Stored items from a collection
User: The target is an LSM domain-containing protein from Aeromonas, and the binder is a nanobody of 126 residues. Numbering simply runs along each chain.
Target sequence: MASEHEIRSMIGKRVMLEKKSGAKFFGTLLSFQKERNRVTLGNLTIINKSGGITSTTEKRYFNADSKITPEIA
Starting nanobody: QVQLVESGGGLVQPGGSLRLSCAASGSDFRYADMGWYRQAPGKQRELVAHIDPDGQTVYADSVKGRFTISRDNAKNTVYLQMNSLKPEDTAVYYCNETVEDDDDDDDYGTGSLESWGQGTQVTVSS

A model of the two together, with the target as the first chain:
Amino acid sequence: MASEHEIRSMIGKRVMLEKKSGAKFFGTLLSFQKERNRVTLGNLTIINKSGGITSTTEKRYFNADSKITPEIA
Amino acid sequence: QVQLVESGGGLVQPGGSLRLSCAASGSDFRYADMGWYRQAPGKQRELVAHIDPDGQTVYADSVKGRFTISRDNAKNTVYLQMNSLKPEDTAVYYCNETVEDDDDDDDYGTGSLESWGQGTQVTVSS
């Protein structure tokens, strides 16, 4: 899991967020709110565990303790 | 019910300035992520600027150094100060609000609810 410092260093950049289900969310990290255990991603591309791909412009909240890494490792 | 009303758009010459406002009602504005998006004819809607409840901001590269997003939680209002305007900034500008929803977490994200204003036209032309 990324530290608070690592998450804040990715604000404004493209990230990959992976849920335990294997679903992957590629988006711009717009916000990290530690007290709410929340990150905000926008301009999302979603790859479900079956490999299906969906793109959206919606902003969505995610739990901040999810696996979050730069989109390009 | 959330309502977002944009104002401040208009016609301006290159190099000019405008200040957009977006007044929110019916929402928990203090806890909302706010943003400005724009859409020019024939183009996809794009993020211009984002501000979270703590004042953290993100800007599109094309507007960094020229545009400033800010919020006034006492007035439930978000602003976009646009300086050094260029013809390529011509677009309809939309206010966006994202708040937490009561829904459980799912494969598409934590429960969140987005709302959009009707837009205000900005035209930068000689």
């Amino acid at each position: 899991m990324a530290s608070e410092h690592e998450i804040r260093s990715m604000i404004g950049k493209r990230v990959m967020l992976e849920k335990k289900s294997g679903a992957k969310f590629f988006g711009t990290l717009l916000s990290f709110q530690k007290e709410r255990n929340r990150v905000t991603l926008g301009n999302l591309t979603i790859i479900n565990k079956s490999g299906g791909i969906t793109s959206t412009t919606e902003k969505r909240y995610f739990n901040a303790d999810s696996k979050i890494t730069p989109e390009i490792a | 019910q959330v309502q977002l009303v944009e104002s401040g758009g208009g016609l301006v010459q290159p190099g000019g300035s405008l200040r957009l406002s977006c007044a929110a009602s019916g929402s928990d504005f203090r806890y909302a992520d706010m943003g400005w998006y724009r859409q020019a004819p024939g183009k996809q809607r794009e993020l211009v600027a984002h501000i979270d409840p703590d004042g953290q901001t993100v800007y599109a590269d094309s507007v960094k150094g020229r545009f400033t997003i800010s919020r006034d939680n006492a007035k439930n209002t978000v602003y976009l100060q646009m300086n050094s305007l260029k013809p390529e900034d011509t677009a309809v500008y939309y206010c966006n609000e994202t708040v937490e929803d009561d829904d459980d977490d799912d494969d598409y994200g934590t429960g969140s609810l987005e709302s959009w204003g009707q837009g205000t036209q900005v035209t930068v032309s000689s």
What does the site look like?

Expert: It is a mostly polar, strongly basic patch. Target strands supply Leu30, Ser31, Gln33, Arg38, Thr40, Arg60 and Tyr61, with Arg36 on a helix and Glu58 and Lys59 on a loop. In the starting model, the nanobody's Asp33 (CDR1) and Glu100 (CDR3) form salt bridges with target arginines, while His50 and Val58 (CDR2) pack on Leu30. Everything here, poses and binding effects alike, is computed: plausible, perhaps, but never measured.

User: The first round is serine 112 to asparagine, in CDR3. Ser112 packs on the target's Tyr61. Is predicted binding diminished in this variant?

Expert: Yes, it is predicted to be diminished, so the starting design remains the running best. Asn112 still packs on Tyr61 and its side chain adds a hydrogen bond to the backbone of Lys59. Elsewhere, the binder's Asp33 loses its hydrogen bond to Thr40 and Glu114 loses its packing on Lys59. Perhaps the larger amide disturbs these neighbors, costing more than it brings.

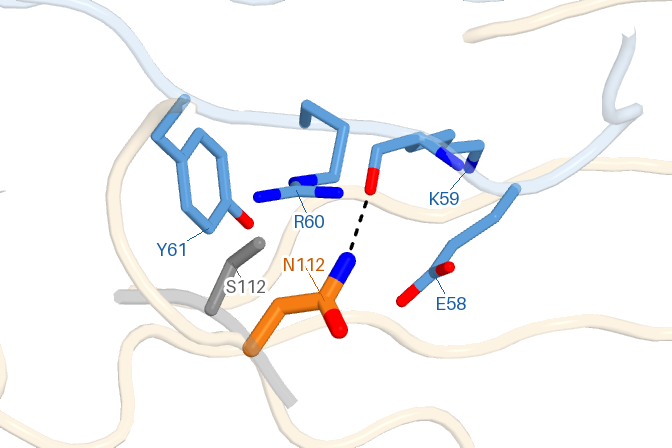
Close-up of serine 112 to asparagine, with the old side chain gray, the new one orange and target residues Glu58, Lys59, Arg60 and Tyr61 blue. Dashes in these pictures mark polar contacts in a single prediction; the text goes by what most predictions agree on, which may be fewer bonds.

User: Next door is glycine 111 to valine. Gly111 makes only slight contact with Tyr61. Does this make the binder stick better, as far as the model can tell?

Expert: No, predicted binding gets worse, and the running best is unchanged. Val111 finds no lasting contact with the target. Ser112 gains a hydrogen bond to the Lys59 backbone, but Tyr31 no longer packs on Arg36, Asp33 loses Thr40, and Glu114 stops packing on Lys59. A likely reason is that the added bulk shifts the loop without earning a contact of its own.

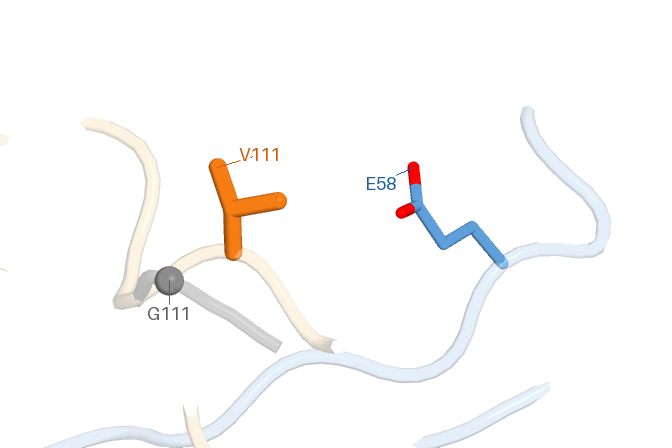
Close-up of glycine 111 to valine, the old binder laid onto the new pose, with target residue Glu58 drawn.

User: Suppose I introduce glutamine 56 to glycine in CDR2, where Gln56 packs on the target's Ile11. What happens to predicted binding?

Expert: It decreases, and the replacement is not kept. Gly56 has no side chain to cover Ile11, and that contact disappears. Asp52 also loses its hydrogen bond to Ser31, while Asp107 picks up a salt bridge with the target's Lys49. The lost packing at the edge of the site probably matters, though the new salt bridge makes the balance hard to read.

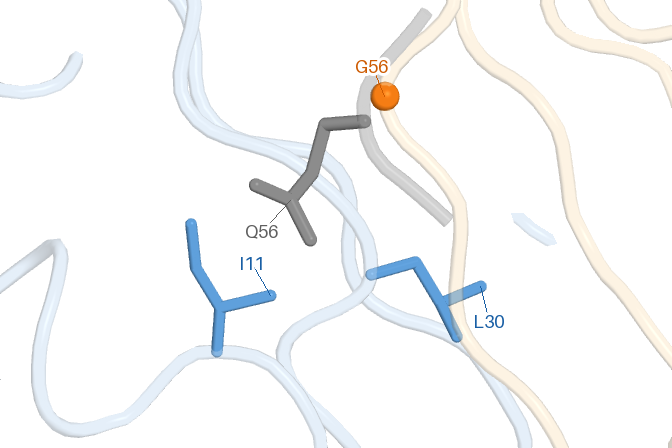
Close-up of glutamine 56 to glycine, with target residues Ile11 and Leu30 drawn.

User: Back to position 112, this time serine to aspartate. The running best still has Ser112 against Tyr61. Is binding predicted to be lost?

■ **EXERCISE**
All the lines above need to be repeated exactly, with no pictures carried over.

■ **YOUR SOLUTION**
User: The target is an LSM domain-containing protein from Aeromonas, and the binder is a nanobody of 126 residues. Numbering simply runs along each chain.
Target sequence: MASEHEIRSMIGKRVMLEKKSGAKFFGTLLSFQKERNRVTLGNLTIINKSGGITSTTEKRYFNADSKITPEIA
Starting nanobody: QVQLVESGGGLVQPGGSLRLSCAASGSDFRYADMGWYRQAPGKQRELVAHIDPDGQTVYADSVKGRFTISRDNAKNTVYLQMNSLKPEDTAVYYCNETVEDDDDDDDYGTGSLESWGQGTQVTVSS

A model of the two together, with the target as the first chain:
Amino acid sequence: MASEHEIRSMIGKRVMLEKKSGAKFFGTLLSFQKERNRVTLGNLTIINKSGGITSTTEKRYFNADSKITPEIA
Amino acid sequence: QVQLVESGGGLVQPGGSLRLSCAASGSDFRYADMGWYRQAPGKQRELVAHIDPDGQTVYADSVKGRFTISRDNAKNTVYLQMNSLKPEDTAVYYCNETVEDDDDDDDYGTGSLESWGQGTQVTVSS
């Protein structure tokens, strides 16, 4: 899991967020709110565990303790 | 019910300035992520600027150094100060609000609810 410092260093950049289900969310990290255990991603591309791909412009909240890494490792 | 009303758009010459406002009602504005998006004819809607409840901001590269997003939680209002305007900034500008929803977490994200204003036209032309 990324530290608070690592998450804040990715604000404004493209990230990959992976849920335990294997679903992957590629988006711009717009916000990290530690007290709410929340990150905000926008301009999302979603790859479900079956490999299906969906793109959206919606902003969505995610739990901040999810696996979050730069989109390009 | 959330309502977002944009104002401040208009016609301006290159190099000019405008200040957009977006007044929110019916929402928990203090806890909302706010943003400005724009859409020019024939183009996809794009993020211009984002501000979270703590004042953290993100800007599109094309507007960094020229545009400033800010919020006034006492007035439930978000602003976009646009300086050094260029013809390529011509677009309809939309206010966006994202708040937490009561829904459980799912494969598409934590429960969140987005709302959009009707837009205000900005035209930068000689």
């Amino acid at each position: 899991m990324a530290s608070e410092h690592e998450i804040r260093s990715m604000i404004g950049k493209r990230v990959m967020l992976e849920k335990k289900s294997g679903a992957k969310f590629f988006g711009t990290l717009l916000s990290f709110q530690k007290e709410r255990n929340r990150v905000t991603l926008g301009n999302l591309t979603i790859i479900n565990k079956s490999g299906g791909i969906t793109s959206t412009t919606e902003k969505r909240y995610f739990n901040a303790d999810s696996k979050i890494t730069p989109e390009i490792a | 019910q959330v309502q977002l009303v944009e104002s401040g758009g208009g016609l301006v010459q290159p190099g000019g300035s405008l200040r957009l406002s977006c007044a929110a009602s019916g929402s928990d504005f203090r806890y909302a992520d706010m943003g400005w998006y724009r859409q020019a004819p024939g183009k996809q809607r794009e993020l211009v600027a984002h501000i979270d409840p703590d004042g953290q901001t993100v800007y599109a590269d094309s507007v960094k150094g020229r545009f400033t997003i800010s919020r006034d939680n006492a007035k439930n209002t978000v602003y976009l100060q646009m300086n050094s305007l260029k013809p390529e900034d011509t677009a309809v500008y939309y206010c966006n609000e994202t708040v937490e929803d009561d829904d459980d977490d799912d494969d598409y994200g934590t429960g969140s609810l987005e709302s959009w204003g009707q837009g205000t036209q900005v035209t930068v032309s000689s």
What does the site look like?

Expert: It is a mostly polar, strongly basic patch. Target strands supply Leu30, Ser31, Gln33, Arg38, Thr40, Arg60 and Tyr61, with Arg36 on a helix and Glu58 and Lys59 on a loop. In the starting model, the nanobody's Asp33 (CDR1) and Glu100 (CDR3) form salt bridges with target arginines, while His50 and Val58 (CDR2) pack on Leu30. Everything here, poses and binding effects alike, is computed: plausible, perhaps, but never measured.

User: The first round is serine 112 to asparagine, in CDR3. Ser112 packs on the target's Tyr61. Is predicted binding diminished in this variant?

Expert: Yes, it is predicted to be diminished, so the starting design remains the running best. Asn112 still packs on Tyr61 and its side chain adds a hydrogen bond to the backbone of Lys59. Elsewhere, the binder's Asp33 loses its hydrogen bond to Thr40 and Glu114 loses its packing on Lys59. Perhaps the larger amide disturbs these neighbors, costing more than it brings.

Close-up of serine 112 to asparagine, with the old side chain gray, the new one orange and target residues Glu58, Lys59, Arg60 and Tyr61 blue. Dashes in these pictures mark polar contacts in a single prediction; the text goes by what most predictions agree on, which may be fewer bonds.

User: Next door is glycine 111 to valine. Gly111 makes only slight contact with Tyr61. Does this make the binder stick better, as far as the model can tell?

Expert: No, predicted binding gets worse, and the running best is unchanged. Val111 finds no lasting contact with the target. Ser112 gains a hydrogen bond to the Lys59 backbone, but Tyr31 no longer packs on Arg36, Asp33 loses Thr40, and Glu114 stops packing on Lys59. A likely reason is that the added bulk shifts the loop without earning a contact of its own.

Close-up of glycine 111 to valine, the old binder laid onto the new pose, with target residue Glu58 drawn.

User: Suppose I introduce glutamine 56 to glycine in CDR2, where Gln56 packs on the target's Ile11. What happens to predicted binding?

Expert: It decreases, and the replacement is not kept. Gly56 has no side chain to cover Ile11, and that contact disappears. Asp52 also loses its hydrogen bond to Ser31, while Asp107 picks up a salt bridge with the target's Lys49. The lost packing at the edge of the site probably matters, though the new salt bridge makes the balance hard to read.

Close-up of glutamine 56 to glycine, with target residues Ile11 and Leu30 drawn.

User: Back to position 112, this time serine to aspartate. The running best still has Ser112 against Tyr61. Is binding predicted to be lost?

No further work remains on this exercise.